Oil and gas development in the Badger-Two Medicine region just outside the park has been tied up in lawsuits for years, with many other oil and gas companies abandoning plans to drill in the area, which is considered sacred to the Blackfeet Tribe and has since been designated a traditional cultural district.
“Today’s ruling shows that these companies and their lawyers were not just on the wrong side of history but were also on the wrong side of the law when they waged their 40-year crusade to drill our ancestral land,” the tribe said in a statement.
The company pursuing drilling, Solenex, was once represented by William Perry Pendley, now the acting head of the Bureau of Land Management.
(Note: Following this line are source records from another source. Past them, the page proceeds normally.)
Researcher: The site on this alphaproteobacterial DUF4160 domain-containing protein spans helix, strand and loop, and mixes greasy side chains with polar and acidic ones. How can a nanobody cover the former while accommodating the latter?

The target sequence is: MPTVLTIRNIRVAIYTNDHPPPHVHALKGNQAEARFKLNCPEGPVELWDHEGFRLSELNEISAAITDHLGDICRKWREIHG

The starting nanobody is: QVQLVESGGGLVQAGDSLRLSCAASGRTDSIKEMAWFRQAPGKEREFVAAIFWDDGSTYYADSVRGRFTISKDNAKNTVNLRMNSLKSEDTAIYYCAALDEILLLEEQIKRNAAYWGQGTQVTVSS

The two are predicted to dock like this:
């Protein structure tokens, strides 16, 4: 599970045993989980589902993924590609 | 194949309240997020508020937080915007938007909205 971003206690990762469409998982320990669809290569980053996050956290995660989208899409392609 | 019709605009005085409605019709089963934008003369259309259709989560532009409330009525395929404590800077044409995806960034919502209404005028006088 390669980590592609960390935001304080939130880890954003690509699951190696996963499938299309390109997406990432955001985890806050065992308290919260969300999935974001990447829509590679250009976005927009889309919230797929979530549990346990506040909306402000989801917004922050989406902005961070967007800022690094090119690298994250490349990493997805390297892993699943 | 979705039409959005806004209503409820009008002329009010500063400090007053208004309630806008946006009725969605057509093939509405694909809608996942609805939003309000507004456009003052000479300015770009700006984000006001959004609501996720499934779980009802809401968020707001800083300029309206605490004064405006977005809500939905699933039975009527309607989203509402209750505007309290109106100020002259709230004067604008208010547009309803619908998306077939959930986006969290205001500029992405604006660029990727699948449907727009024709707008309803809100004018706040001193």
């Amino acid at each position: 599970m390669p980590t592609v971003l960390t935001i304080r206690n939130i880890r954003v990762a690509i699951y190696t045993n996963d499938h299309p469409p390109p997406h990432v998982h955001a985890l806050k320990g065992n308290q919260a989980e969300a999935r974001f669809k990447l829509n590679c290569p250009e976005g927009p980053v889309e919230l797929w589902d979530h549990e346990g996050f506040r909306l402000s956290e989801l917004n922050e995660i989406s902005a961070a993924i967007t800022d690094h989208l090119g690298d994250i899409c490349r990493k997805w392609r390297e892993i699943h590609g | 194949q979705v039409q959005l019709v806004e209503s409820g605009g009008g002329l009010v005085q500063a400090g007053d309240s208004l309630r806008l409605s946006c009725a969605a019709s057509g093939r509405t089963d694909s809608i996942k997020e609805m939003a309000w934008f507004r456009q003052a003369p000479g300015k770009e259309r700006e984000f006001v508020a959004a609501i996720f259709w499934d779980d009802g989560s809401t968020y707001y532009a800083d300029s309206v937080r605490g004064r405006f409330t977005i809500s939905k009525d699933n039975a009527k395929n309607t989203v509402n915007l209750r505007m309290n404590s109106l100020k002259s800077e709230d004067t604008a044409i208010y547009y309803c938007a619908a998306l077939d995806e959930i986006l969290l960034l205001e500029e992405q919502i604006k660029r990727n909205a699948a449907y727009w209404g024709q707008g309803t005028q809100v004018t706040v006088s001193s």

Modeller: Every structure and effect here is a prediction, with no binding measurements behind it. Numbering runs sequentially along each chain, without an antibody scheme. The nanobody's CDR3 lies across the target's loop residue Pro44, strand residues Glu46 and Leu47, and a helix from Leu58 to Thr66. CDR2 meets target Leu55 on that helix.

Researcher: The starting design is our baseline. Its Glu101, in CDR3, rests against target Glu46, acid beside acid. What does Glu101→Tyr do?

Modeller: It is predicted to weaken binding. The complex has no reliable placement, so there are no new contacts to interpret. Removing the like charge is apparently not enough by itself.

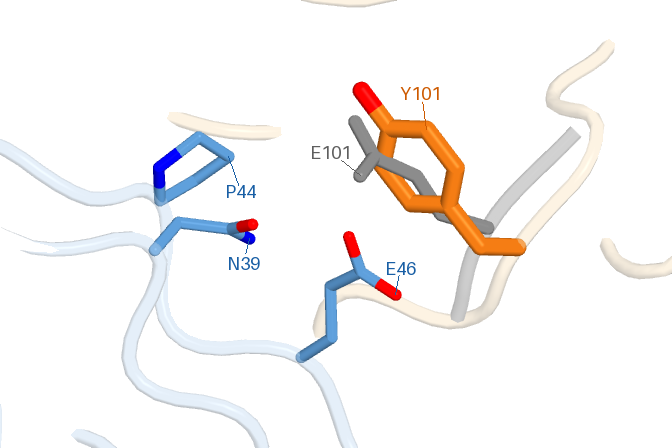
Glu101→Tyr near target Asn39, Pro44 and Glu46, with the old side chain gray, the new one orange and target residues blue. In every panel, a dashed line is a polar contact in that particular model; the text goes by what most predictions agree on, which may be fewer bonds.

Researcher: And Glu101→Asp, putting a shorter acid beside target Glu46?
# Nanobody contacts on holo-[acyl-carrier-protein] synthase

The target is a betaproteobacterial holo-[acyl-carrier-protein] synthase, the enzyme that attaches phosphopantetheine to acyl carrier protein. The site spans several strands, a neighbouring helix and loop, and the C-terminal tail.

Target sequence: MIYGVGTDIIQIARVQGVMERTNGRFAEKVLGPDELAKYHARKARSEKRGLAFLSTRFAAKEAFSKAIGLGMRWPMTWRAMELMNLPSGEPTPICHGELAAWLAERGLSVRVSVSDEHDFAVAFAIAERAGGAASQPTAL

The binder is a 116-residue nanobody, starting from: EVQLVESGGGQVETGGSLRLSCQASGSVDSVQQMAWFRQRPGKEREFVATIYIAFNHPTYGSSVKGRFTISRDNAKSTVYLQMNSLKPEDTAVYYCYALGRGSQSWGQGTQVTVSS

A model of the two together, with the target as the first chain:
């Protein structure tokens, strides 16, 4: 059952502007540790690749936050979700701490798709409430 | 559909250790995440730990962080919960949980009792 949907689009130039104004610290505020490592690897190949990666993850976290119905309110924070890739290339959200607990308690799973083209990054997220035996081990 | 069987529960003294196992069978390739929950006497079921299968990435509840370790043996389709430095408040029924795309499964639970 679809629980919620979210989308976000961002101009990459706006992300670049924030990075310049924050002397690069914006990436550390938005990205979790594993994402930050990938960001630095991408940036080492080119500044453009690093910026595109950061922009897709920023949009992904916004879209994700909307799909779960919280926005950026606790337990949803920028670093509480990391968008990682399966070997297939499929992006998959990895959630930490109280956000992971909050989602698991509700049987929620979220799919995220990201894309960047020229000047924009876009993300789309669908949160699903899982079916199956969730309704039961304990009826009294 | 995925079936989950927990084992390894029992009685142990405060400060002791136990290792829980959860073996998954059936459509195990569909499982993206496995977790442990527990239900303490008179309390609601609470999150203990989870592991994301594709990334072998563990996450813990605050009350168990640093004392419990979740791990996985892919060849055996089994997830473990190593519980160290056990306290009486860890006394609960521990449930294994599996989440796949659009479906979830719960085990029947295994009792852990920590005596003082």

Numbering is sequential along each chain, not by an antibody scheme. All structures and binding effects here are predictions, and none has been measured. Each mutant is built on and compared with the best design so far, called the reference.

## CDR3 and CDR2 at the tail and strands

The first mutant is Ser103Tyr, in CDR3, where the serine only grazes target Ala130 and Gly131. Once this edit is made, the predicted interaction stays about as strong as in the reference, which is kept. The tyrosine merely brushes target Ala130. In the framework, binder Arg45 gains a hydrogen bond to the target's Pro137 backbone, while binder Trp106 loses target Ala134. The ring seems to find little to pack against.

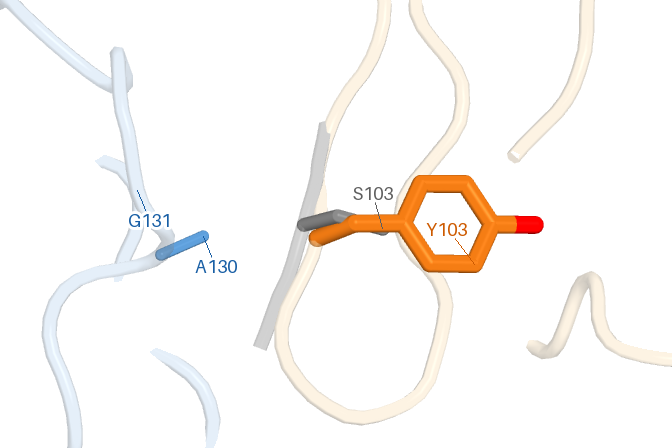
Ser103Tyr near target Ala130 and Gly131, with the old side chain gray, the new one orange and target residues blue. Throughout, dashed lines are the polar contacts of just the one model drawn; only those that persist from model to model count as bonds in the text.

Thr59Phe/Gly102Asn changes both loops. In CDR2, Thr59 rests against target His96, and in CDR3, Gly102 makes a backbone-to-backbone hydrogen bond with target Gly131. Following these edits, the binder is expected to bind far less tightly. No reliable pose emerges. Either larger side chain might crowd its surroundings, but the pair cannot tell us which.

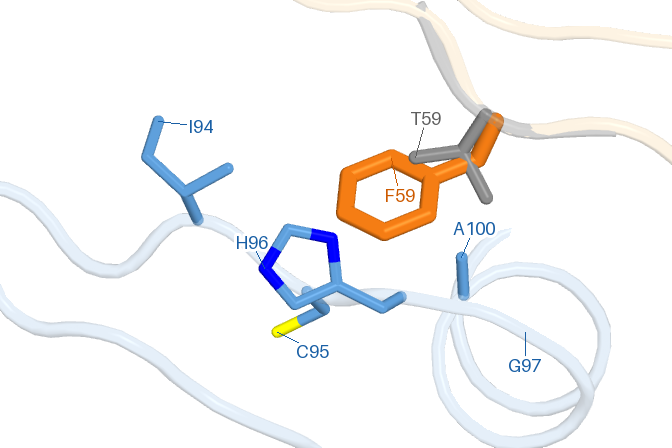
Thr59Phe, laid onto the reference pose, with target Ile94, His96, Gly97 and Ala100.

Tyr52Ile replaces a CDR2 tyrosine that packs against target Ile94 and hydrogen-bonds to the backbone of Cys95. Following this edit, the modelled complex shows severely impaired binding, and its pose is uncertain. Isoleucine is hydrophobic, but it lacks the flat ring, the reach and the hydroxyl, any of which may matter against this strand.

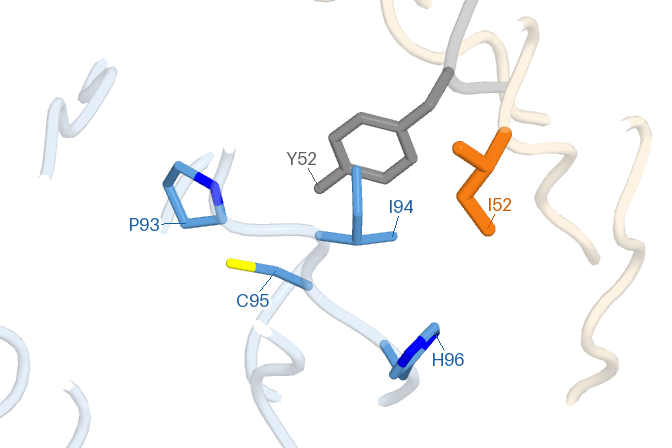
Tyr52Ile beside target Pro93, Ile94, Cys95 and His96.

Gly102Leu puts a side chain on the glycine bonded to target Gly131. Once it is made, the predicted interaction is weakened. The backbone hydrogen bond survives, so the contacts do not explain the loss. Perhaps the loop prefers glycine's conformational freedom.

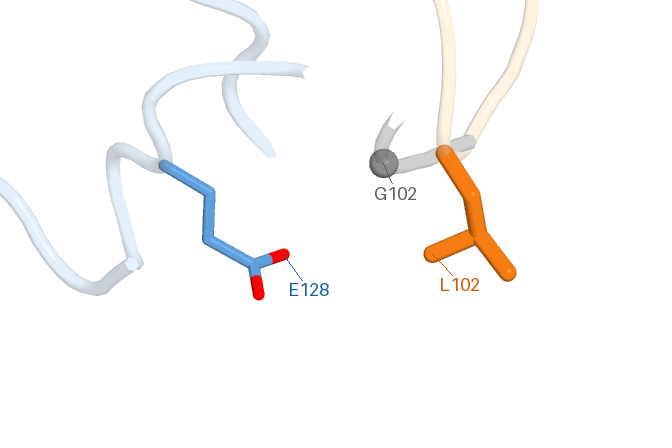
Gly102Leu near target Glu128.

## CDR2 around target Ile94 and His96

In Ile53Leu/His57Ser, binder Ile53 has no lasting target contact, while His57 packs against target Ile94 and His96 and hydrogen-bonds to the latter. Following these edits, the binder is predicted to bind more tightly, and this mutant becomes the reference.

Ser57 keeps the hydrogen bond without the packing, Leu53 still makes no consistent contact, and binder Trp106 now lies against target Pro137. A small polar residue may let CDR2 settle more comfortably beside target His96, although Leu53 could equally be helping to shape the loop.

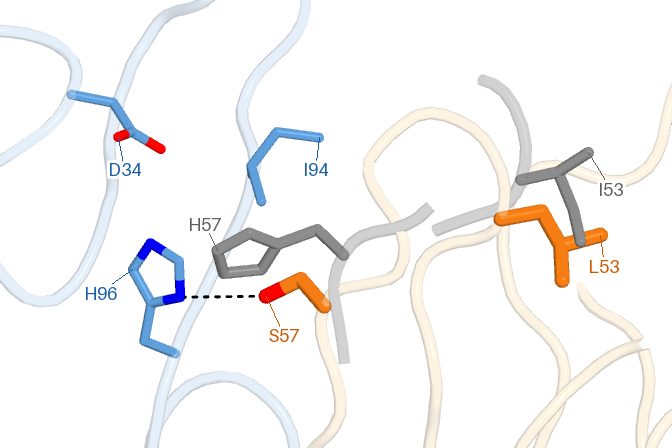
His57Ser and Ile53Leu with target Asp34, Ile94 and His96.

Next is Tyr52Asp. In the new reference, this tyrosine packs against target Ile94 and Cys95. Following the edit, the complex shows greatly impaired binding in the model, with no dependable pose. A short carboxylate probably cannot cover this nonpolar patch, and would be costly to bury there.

The decision vacates the company’s rights to the 6,200-acre lease.
“This ruling rightly rejects Solenex’s effort to resurrect an illegal oil and gas lease that never should have been issued in the first place,” Tim Preso, an Earthjustice attorney who represented the tribal and conservation groups in the suit, said in a release. “The value of the Badger-Two Medicine region is in its wild beauty and irreplaceable cultural significance for the Blackfeet Nation — not in oil and gas.”
Solenex’s suit complained of numerous administrative delays and legal hurdles faced in the process to begin leasing.
But the court ruled those delays did not make the Interior Department’s earlier cancellation of the lease arbitrary and capricious.
“Given those significant disclosures, warnings, and conditions, as well as clear advance notice of the analyses that would be required prior to any drilling authorization, it is no surprise that the drilling application was delayed,” the decision said.